This is just a small part of a conversation I have been having with a
guy in Canada about Indolebutyric Acid, Naphthaleneacetic Acid,
Indoleacetic Acid, and a few other synthetic hormones and their effect
on plants. I'm a litle late in copying you but I thought some might be
interested even at this point.
Jim Hawes wrote:
> You asked if there was anything that one can put on roots to make them
> grow. IMO, no. Let me explain how I understand how things work. In
> nature, there is always "response to the environment" to consider. One
> of these responses is a "balance" in growth between shoot and root.

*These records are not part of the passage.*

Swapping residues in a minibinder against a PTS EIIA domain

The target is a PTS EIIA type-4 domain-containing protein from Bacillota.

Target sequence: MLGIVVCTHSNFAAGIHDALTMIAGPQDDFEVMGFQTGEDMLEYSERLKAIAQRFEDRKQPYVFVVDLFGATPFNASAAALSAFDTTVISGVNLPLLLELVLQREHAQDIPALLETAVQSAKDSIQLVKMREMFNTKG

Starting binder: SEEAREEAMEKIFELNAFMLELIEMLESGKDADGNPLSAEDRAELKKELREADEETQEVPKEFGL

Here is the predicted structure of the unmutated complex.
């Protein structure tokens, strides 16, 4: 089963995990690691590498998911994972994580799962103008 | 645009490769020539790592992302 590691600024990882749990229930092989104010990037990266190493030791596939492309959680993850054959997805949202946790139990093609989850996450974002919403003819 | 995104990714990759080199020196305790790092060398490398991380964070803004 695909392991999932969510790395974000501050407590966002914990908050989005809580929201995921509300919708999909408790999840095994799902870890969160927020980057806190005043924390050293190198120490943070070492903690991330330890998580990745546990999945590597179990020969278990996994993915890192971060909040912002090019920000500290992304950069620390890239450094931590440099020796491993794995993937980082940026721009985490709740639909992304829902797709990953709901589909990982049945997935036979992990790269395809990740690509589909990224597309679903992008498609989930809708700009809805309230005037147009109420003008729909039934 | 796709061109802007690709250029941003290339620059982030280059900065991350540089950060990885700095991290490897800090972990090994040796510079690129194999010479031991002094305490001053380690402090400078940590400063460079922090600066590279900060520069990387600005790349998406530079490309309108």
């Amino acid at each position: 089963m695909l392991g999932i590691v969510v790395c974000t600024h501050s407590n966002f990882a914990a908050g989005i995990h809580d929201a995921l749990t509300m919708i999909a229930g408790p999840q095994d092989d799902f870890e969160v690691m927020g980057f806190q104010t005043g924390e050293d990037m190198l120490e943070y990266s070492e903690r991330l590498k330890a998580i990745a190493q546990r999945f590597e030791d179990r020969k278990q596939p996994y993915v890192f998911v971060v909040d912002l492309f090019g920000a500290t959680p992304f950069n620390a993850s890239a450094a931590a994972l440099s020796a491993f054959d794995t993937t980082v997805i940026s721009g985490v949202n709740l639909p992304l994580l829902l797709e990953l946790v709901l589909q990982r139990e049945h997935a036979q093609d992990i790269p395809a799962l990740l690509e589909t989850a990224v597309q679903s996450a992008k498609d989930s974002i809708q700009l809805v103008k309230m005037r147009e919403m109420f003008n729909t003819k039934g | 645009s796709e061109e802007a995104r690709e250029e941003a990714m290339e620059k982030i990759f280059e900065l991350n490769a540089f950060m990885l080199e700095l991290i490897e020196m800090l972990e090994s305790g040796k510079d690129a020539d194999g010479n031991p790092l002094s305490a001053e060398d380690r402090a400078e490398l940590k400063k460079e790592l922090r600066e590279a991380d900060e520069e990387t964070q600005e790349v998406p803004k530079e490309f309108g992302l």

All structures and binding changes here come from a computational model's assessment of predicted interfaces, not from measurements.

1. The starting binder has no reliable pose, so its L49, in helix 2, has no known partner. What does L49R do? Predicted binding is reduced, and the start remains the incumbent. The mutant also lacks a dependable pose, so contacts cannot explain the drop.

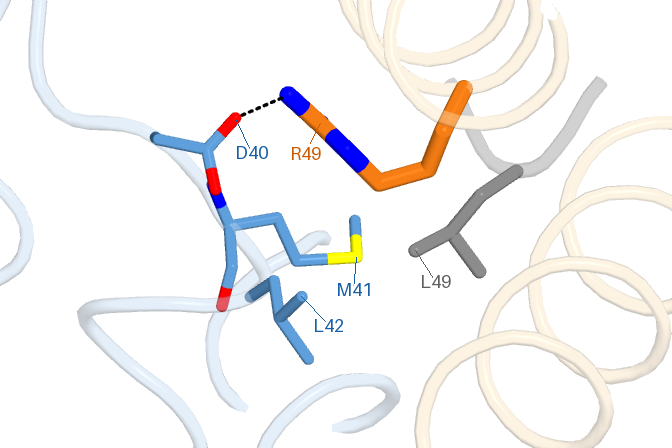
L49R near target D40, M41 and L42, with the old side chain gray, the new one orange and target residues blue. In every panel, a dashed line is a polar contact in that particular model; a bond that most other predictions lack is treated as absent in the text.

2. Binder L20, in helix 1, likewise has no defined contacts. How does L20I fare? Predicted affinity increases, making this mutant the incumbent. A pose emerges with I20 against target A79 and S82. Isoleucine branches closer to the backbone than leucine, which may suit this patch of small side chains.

> Under good light conditions (as well as other good conditions) growth
> of shoot is maximized. As more food (carbohydrates) are manufactured and
> moved to roots, then root growth is maximized (if all major
> environmental factors in the soil are optimum). These include good level
> and balance of nutrients in the soil, optimum moisture availability,
> good drainage...meaning good pore space for good balance of air and
> water, and a good balance and percentage of organic matter in process of
> decomposition. The root growth keeps up with shoot growth and balance is
> maintained. Roots provide water and nutrients to the shoot and shoot
> growth increases. Then more food is transferred to the root and
> everything keeps growing better and better with everything coming into
> balance. ...a symbiotic relationship between shoot and root exists.
> Are hormones involved? Yes. Auxins work in above-ground tissues and
> organs to maintain apical dominance and prevents excessive side growth
> on plants. Cytokinins produced in roots move upward and maintain the
> balance of cytokinins and auxins in various tissues and organs. Other
> hormones such as ethylene gas, gibberillins and abscissic acid serve
> their functions in respiration, cell division and dormancy respectively
> but they are not nearly as important as auxins and cytokinins in the
> processes we consider to be " growth".
> I know of nothing that one can add to make this process better or to
> make roots grow faster and better.
> Now I know that you are aware of all of this. I am just repeating it to
> you to remind you of how plants grow in a balanced way.